‘Managing upwards’ might sound like something best left to the brown-nosers and ladder-climbers. But it’s really a workplace survival skill that everyone should master. Do it right, and you could even turn the Boss from Hell into a puppy dog
Let me guess: your manager’s far from perfect. That’s partly thanks to what’s known as the ‘Peter Principle’: people keep getting promoted until they’re in a job they can’t do well enough to rise any higher. As a result, most managers feel out of their depth at least some of the time – and that panic manifests in exasperating behaviour, like being ultra-critical or unpredictable.
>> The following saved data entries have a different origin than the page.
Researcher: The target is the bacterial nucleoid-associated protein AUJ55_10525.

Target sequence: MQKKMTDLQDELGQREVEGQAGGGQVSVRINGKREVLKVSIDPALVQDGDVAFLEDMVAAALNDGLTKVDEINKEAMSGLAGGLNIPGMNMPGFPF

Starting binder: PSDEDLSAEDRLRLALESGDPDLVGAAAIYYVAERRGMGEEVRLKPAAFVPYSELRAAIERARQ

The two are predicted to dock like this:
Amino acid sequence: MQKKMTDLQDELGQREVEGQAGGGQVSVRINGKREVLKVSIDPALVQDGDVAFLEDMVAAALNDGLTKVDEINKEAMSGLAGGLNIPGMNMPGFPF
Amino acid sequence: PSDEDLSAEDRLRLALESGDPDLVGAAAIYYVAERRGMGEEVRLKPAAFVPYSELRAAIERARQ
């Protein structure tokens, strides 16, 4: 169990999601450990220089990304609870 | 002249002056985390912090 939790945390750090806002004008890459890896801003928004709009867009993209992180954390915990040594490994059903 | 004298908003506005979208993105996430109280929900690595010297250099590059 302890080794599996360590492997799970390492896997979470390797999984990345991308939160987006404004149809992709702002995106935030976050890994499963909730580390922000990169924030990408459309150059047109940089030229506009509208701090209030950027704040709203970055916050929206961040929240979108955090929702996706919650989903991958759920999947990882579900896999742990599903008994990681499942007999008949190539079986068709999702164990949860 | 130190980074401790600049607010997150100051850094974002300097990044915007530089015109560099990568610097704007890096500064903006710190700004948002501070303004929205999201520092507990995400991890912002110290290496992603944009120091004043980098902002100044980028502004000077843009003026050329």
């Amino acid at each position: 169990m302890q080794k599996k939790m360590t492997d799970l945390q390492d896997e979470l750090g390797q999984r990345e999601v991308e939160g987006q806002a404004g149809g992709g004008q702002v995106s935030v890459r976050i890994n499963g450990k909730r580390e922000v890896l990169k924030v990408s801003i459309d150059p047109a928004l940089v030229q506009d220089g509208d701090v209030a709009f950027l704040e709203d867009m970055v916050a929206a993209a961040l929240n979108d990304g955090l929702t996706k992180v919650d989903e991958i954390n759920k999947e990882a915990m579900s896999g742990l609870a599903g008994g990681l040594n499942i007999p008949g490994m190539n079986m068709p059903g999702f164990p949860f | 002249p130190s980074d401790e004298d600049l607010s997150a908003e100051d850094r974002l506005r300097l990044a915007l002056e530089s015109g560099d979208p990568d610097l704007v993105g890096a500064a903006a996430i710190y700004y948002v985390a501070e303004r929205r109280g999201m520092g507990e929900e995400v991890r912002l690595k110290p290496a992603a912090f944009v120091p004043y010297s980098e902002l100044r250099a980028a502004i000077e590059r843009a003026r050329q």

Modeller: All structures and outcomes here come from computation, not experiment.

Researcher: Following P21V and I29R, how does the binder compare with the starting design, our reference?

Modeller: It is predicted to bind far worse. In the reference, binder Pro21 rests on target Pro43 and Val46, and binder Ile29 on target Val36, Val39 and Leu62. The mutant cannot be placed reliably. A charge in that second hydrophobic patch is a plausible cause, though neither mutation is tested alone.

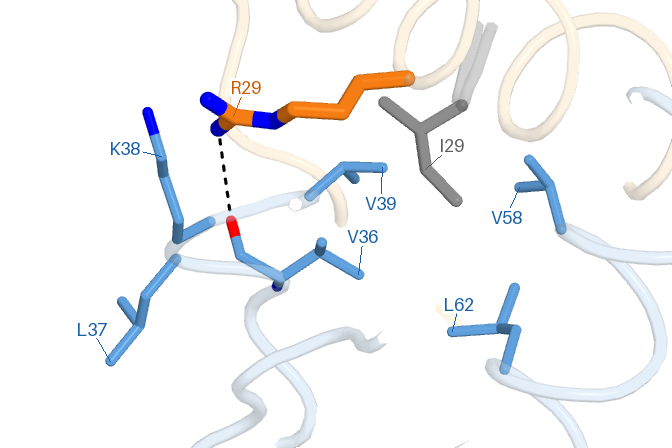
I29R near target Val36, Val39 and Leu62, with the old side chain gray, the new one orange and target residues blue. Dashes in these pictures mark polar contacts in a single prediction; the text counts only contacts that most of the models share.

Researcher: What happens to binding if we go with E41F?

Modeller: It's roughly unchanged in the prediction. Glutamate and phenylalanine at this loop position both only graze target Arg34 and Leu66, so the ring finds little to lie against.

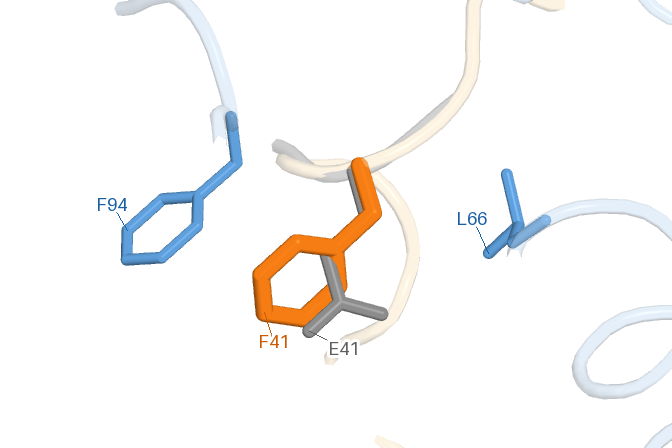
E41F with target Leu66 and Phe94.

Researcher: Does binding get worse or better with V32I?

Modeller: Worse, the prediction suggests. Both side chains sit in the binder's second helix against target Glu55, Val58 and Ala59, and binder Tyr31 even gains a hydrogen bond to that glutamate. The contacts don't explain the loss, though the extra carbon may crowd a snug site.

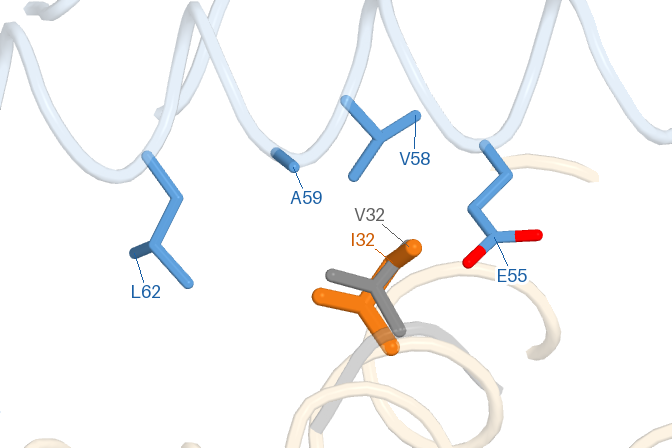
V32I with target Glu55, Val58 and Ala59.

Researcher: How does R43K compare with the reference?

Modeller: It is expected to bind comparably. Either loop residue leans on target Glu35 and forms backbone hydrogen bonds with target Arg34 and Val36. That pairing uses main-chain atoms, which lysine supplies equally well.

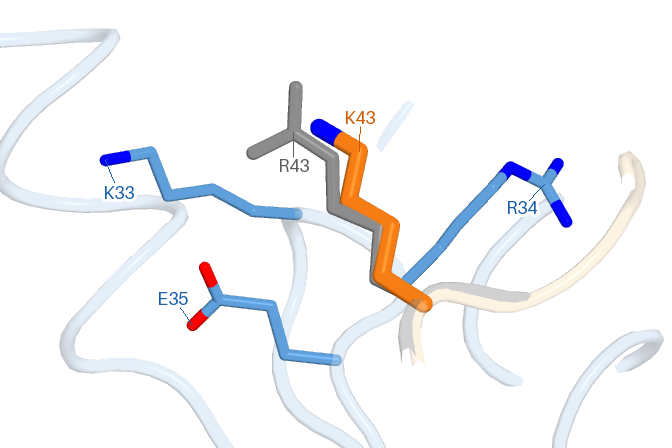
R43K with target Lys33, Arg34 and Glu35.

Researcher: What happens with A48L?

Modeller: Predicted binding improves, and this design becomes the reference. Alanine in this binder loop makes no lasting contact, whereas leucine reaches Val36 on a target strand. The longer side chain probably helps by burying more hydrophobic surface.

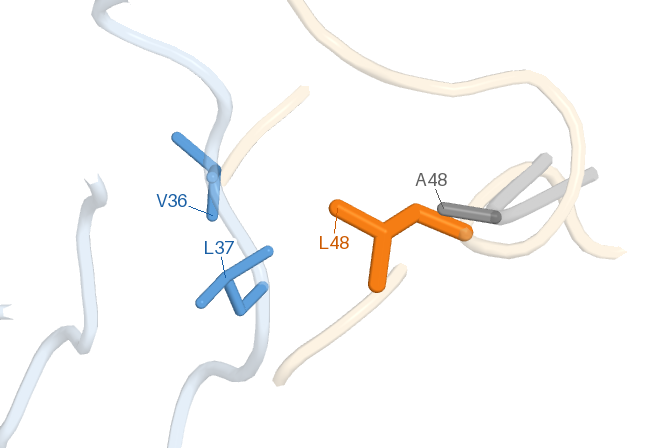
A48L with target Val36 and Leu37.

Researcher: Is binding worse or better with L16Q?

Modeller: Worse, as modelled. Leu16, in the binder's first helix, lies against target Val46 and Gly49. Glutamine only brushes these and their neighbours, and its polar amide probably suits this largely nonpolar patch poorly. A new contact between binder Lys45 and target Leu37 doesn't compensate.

Luckily, though, by understanding and learning how to alleviate your boss’s insecurities, you can help her out – while making yourself indispensable.
It’s easy to assume that power in the workplace flows in one direction only: managers tell their underlings what to do, and that’s it. In fact, each ‘side’ depends on the other to get their jobs done. So play armchair psychologist, and step inside your boss’s brain: what’s motivating her? What are her biggest sources of stress, and how could you reduce them?
Pandering to her eccentricities might seem demeaning. But by removing obstacles, thereby letting her do her job, you’ll accumulate power inside your organisation: increasingly, your boss’s effectiveness will come to depend on you. Business writer Stanley Bing even suggests sneakily creating the impression that there are special problems only you can solve – and then solving them.
• Reframe conflicts as collaborations. If your manager does things you can’t stand, you need to address the problem – but that doesn’t mean you need to phrase it as an attack. Instead, ask her advice. For example, if she’s terrible at giving easy-to-follow instructions, explain that you’re seeking some clear goals and that you’d love her help. (And if your manager’s great, be sure to praise her to others.)
• Follow the 'no surprises' rule. The cardinal sin of managing upwards is when your boss is embarrassed in front of others – because of something you did (or didn’t do). Avoid communication breakdowns with a regular ritual: a weekly meeting where you update each other, or an end-of-the-day email in which you keep her briefed.
• Don’t be afraid to push back – but offer alternatives. If you say yes to everything, even your boss’s worst ideas, you won’t win any respect – a good employee knows when to tell uncomfortable truths. On the other hand, you don’t want a reputation for obstructionism. The answer is to raise objections when you feel you must – but be sure to offer alternative ways forward when you do.